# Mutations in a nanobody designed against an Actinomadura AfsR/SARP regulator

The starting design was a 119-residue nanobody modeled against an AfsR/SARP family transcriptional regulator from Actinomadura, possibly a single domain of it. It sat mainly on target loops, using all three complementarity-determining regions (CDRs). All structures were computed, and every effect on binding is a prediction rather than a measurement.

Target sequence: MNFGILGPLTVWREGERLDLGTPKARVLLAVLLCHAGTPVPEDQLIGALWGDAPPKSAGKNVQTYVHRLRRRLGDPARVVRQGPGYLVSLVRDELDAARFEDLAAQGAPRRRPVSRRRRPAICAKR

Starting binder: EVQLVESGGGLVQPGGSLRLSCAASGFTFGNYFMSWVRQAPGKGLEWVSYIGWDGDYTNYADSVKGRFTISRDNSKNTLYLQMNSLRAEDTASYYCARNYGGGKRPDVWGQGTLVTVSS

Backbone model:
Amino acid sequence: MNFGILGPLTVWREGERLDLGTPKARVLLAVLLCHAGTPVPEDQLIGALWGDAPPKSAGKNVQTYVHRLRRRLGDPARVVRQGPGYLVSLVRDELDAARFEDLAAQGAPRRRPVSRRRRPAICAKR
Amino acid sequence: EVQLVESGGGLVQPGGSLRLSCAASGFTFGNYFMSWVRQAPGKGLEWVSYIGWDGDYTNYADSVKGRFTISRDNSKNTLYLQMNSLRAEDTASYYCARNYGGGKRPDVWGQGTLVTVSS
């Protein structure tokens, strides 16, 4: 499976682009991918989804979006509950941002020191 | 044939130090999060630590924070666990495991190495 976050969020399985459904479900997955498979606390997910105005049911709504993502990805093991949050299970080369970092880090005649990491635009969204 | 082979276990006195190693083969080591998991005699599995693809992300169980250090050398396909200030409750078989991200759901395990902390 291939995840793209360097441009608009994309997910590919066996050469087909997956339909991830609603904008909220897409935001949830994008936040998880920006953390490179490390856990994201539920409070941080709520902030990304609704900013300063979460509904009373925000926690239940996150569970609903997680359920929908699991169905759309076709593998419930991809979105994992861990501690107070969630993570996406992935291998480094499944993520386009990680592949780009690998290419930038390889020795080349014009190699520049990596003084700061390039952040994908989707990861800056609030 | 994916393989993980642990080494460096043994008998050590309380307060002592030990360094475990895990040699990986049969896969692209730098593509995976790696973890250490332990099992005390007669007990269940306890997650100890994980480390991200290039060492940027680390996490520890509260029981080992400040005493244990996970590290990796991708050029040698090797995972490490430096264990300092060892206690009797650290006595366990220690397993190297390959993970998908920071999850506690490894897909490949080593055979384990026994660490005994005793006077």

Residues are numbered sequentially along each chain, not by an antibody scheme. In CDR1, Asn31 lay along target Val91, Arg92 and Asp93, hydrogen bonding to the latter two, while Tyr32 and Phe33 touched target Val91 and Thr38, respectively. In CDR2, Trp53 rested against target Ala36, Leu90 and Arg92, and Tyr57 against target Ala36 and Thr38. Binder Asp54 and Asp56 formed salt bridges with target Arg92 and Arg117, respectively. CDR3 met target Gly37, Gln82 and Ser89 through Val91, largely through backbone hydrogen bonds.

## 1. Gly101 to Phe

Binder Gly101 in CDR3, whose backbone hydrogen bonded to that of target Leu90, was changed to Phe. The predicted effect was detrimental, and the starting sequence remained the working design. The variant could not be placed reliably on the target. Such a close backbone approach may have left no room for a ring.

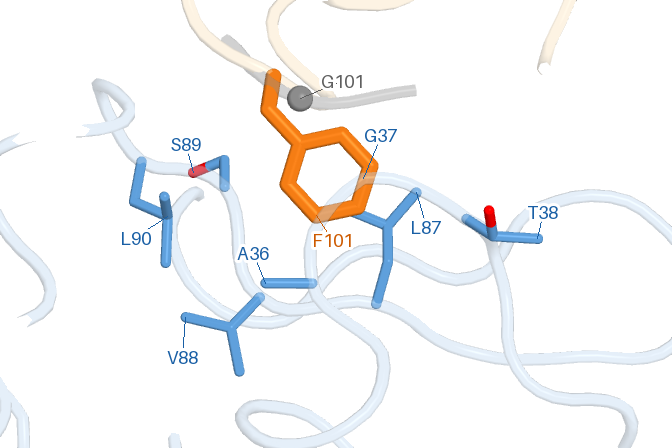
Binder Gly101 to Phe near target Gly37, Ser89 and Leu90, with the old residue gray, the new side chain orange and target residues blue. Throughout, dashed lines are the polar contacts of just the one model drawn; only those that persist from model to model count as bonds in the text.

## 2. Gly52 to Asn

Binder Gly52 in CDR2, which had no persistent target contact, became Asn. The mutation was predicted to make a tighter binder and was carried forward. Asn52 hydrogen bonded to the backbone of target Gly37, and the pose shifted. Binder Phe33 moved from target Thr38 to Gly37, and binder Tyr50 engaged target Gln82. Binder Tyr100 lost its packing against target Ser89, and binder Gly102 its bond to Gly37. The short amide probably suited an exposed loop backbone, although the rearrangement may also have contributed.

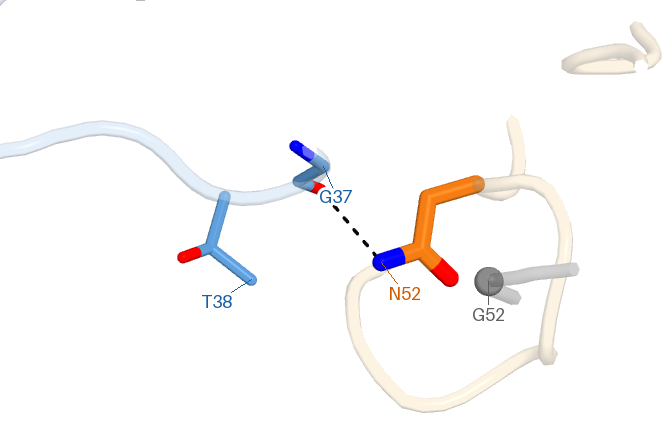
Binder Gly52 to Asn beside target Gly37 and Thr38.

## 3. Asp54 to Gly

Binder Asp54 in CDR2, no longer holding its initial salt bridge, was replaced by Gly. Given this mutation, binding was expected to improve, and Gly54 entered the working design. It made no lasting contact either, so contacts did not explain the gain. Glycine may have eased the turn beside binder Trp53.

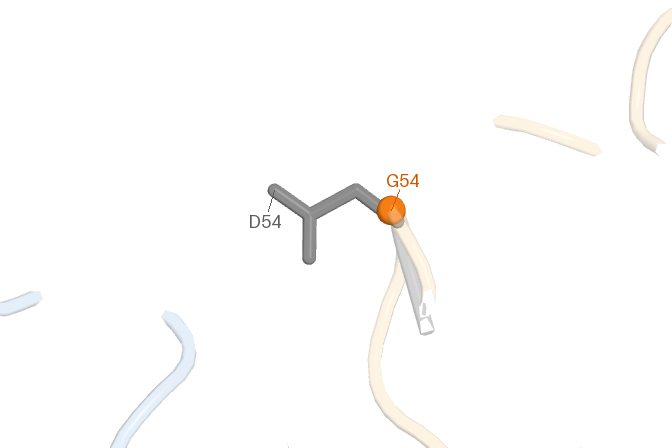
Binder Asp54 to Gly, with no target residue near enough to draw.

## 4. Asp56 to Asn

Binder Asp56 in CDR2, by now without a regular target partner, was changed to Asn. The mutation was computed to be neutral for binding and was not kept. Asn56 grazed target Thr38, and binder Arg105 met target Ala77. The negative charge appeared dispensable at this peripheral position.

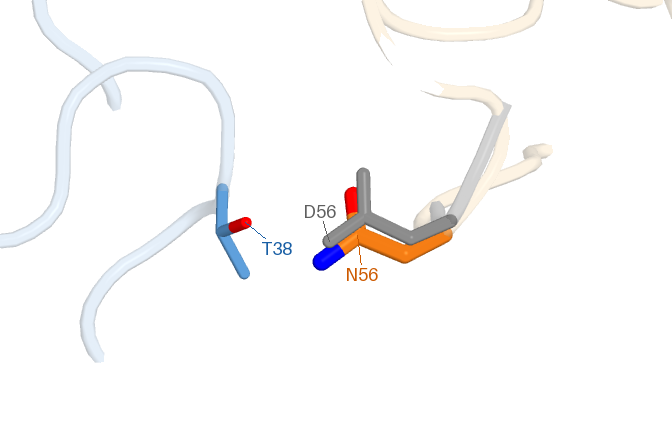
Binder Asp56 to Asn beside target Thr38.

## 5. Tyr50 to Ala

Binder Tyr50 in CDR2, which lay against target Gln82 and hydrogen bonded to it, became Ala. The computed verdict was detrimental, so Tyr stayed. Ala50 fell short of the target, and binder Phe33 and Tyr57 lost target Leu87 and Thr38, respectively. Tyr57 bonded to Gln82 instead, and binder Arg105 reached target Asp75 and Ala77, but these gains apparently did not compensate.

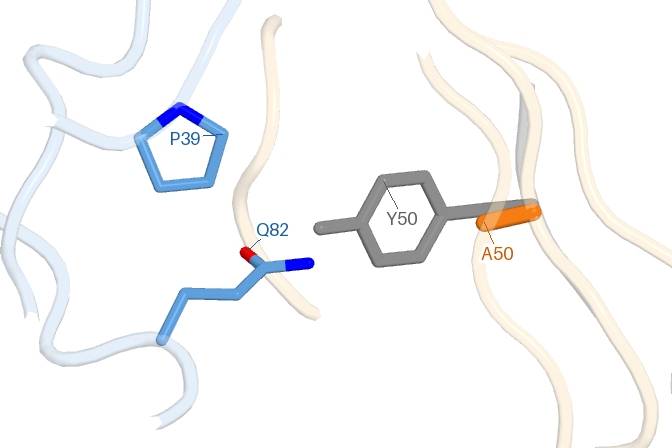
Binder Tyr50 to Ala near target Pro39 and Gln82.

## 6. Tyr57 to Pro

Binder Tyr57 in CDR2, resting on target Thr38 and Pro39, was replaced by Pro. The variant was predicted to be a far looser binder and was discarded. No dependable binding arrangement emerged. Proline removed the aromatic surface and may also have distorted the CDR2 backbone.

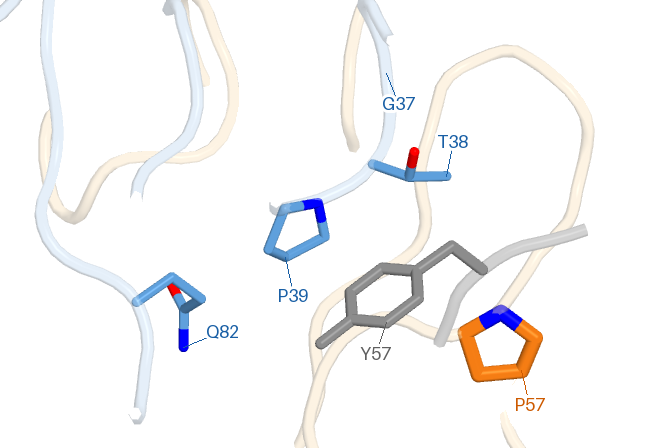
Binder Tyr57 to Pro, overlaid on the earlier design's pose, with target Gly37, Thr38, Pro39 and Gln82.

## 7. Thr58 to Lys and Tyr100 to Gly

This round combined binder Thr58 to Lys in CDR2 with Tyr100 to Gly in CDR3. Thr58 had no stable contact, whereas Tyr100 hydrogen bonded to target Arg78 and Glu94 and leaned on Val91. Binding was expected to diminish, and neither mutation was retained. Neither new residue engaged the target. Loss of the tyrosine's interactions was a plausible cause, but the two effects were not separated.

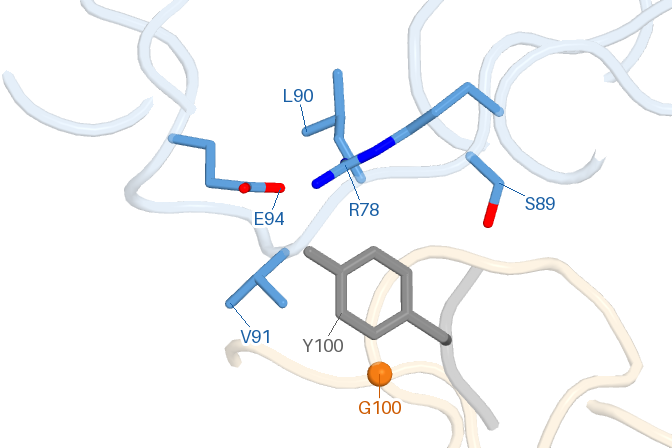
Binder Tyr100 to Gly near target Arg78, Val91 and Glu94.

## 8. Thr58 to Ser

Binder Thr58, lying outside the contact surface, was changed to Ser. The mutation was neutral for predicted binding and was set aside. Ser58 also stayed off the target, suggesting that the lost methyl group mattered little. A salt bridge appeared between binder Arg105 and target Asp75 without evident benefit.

####

### Work to be completed:
Everything above except the pictures needs to be reproduced exactly.

### Written reply:
# Mutations in a nanobody designed against an Actinomadura AfsR/SARP regulator

The starting design was a 119-residue nanobody modeled against an AfsR/SARP family transcriptional regulator from Actinomadura, possibly a single domain of it. It sat mainly on target loops, using all three complementarity-determining regions (CDRs). All structures were computed, and every effect on binding is a prediction rather than a measurement.

Target sequence: MNFGILGPLTVWREGERLDLGTPKARVLLAVLLCHAGTPVPEDQLIGALWGDAPPKSAGKNVQTYVHRLRRRLGDPARVVRQGPGYLVSLVRDELDAARFEDLAAQGAPRRRPVSRRRRPAICAKR

Starting binder: EVQLVESGGGLVQPGGSLRLSCAASGFTFGNYFMSWVRQAPGKGLEWVSYIGWDGDYTNYADSVKGRFTISRDNSKNTLYLQMNSLRAEDTASYYCARNYGGGKRPDVWGQGTLVTVSS

Backbone model:
Amino acid sequence: MNFGILGPLTVWREGERLDLGTPKARVLLAVLLCHAGTPVPEDQLIGALWGDAPPKSAGKNVQTYVHRLRRRLGDPARVVRQGPGYLVSLVRDELDAARFEDLAAQGAPRRRPVSRRRRPAICAKR
Amino acid sequence: EVQLVESGGGLVQPGGSLRLSCAASGFTFGNYFMSWVRQAPGKGLEWVSYIGWDGDYTNYADSVKGRFTISRDNSKNTLYLQMNSLRAEDTASYYCARNYGGGKRPDVWGQGTLVTVSS
């Protein structure tokens, strides 16, 4: 499976682009991918989804979006509950941002020191 | 044939130090999060630590924070666990495991190495 976050969020399985459904479900997955498979606390997910105005049911709504993502990805093991949050299970080369970092880090005649990491635009969204 | 082979276990006195190693083969080591998991005699599995693809992300169980250090050398396909200030409750078989991200759901395990902390 291939995840793209360097441009608009994309997910590919066996050469087909997956339909991830609603904008909220897409935001949830994008936040998880920006953390490179490390856990994201539920409070941080709520902030990304609704900013300063979460509904009373925000926690239940996150569970609903997680359920929908699991169905759309076709593998419930991809979105994992861990501690107070969630993570996406992935291998480094499944993520386009990680592949780009690998290419930038390889020795080349014009190699520049990596003084700061390039952040994908989707990861800056609030 | 994916393989993980642990080494460096043994008998050590309380307060002592030990360094475990895990040699990986049969896969692209730098593509995976790696973890250490332990099992005390007669007990269940306890997650100890994980480390991200290039060492940027680390996490520890509260029981080992400040005493244990996970590290990796991708050029040698090797995972490490430096264990300092060892206690009797650290006595366990220690397993190297390959993970998908920071999850506690490894897909490949080593055979384990026994660490005994005793006077």

Residues are numbered sequentially along each chain, not by an antibody scheme. In CDR1, Asn31 lay along target Val91, Arg92 and Asp93, hydrogen bonding to the latter two, while Tyr32 and Phe33 touched target Val91 and Thr38, respectively. In CDR2, Trp53 rested against target Ala36, Leu90 and Arg92, and Tyr57 against target Ala36 and Thr38. Binder Asp54 and Asp56 formed salt bridges with target Arg92 and Arg117, respectively. CDR3 met target Gly37, Gln82 and Ser89 through Val91, largely through backbone hydrogen bonds.

## 1. Gly101 to Phe

Binder Gly101 in CDR3, whose backbone hydrogen bonded to that of target Leu90, was changed to Phe. The predicted effect was detrimental, and the starting sequence remained the working design. The variant could not be placed reliably on the target. Such a close backbone approach may have left no room for a ring.

Binder Gly101 to Phe near target Gly37, Ser89 and Leu90, with the old residue gray, the new side chain orange and target residues blue. Throughout, dashed lines are the polar contacts of just the one model drawn; only those that persist from model to model count as bonds in the text.

## 2. Gly52 to Asn

Binder Gly52 in CDR2, which had no persistent target contact, became Asn. The mutation was predicted to make a tighter binder and was carried forward. Asn52 hydrogen bonded to the backbone of target Gly37, and the pose shifted. Binder Phe33 moved from target Thr38 to Gly37, and binder Tyr50 engaged target Gln82. Binder Tyr100 lost its packing against target Ser89, and binder Gly102 its bond to Gly37. The short amide probably suited an exposed loop backbone, although the rearrangement may also have contributed.

Binder Gly52 to Asn beside target Gly37 and Thr38.

## 3. Asp54 to Gly

Binder Asp54 in CDR2, no longer holding its initial salt bridge, was replaced by Gly. Given this mutation, binding was expected to improve, and Gly54 entered the working design. It made no lasting contact either, so contacts did not explain the gain. Glycine may have eased the turn beside binder Trp53.

Binder Asp54 to Gly, with no target residue near enough to draw.

## 4. Asp56 to Asn

Binder Asp56 in CDR2, by now without a regular target partner, was changed to Asn. The mutation was computed to be neutral for binding and was not kept. Asn56 grazed target Thr38, and binder Arg105 met target Ala77. The negative charge appeared dispensable at this peripheral position.

Binder Asp56 to Asn beside target Thr38.

## 5. Tyr50 to Ala

Binder Tyr50 in CDR2, which lay against target Gln82 and hydrogen bonded to it, became Ala. The computed verdict was detrimental, so Tyr stayed. Ala50 fell short of the target, and binder Phe33 and Tyr57 lost target Leu87 and Thr38, respectively. Tyr57 bonded to Gln82 instead, and binder Arg105 reached target Asp75 and Ala77, but these gains apparently did not compensate.

Binder Tyr50 to Ala near target Pro39 and Gln82.

## 6. Tyr57 to Pro

Binder Tyr57 in CDR2, resting on target Thr38 and Pro39, was replaced by Pro. The variant was predicted to be a far looser binder and was discarded. No dependable binding arrangement emerged. Proline removed the aromatic surface and may also have distorted the CDR2 backbone.

Binder Tyr57 to Pro, overlaid on the earlier design's pose, with target Gly37, Thr38, Pro39 and Gln82.

## 7. Thr58 to Lys and Tyr100 to Gly

This round combined binder Thr58 to Lys in CDR2 with Tyr100 to Gly in CDR3. Thr58 had no stable contact, whereas Tyr100 hydrogen bonded to target Arg78 and Glu94 and leaned on Val91. Binding was expected to diminish, and neither mutation was retained. Neither new residue engaged the target. Loss of the tyrosine's interactions was a plausible cause, but the two effects were not separated.

Binder Tyr100 to Gly near target Arg78, Val91 and Glu94.

## 8. Thr58 to Ser

Binder Thr58, lying outside the contact surface, was changed to Ser. The mutation was neutral for predicted binding and was set aside. Ser58 also stayed off the target, suggesting that the lost methyl group mattered little. A salt bridge appeared between binder Arg105 and target Asp75 without evident benefit.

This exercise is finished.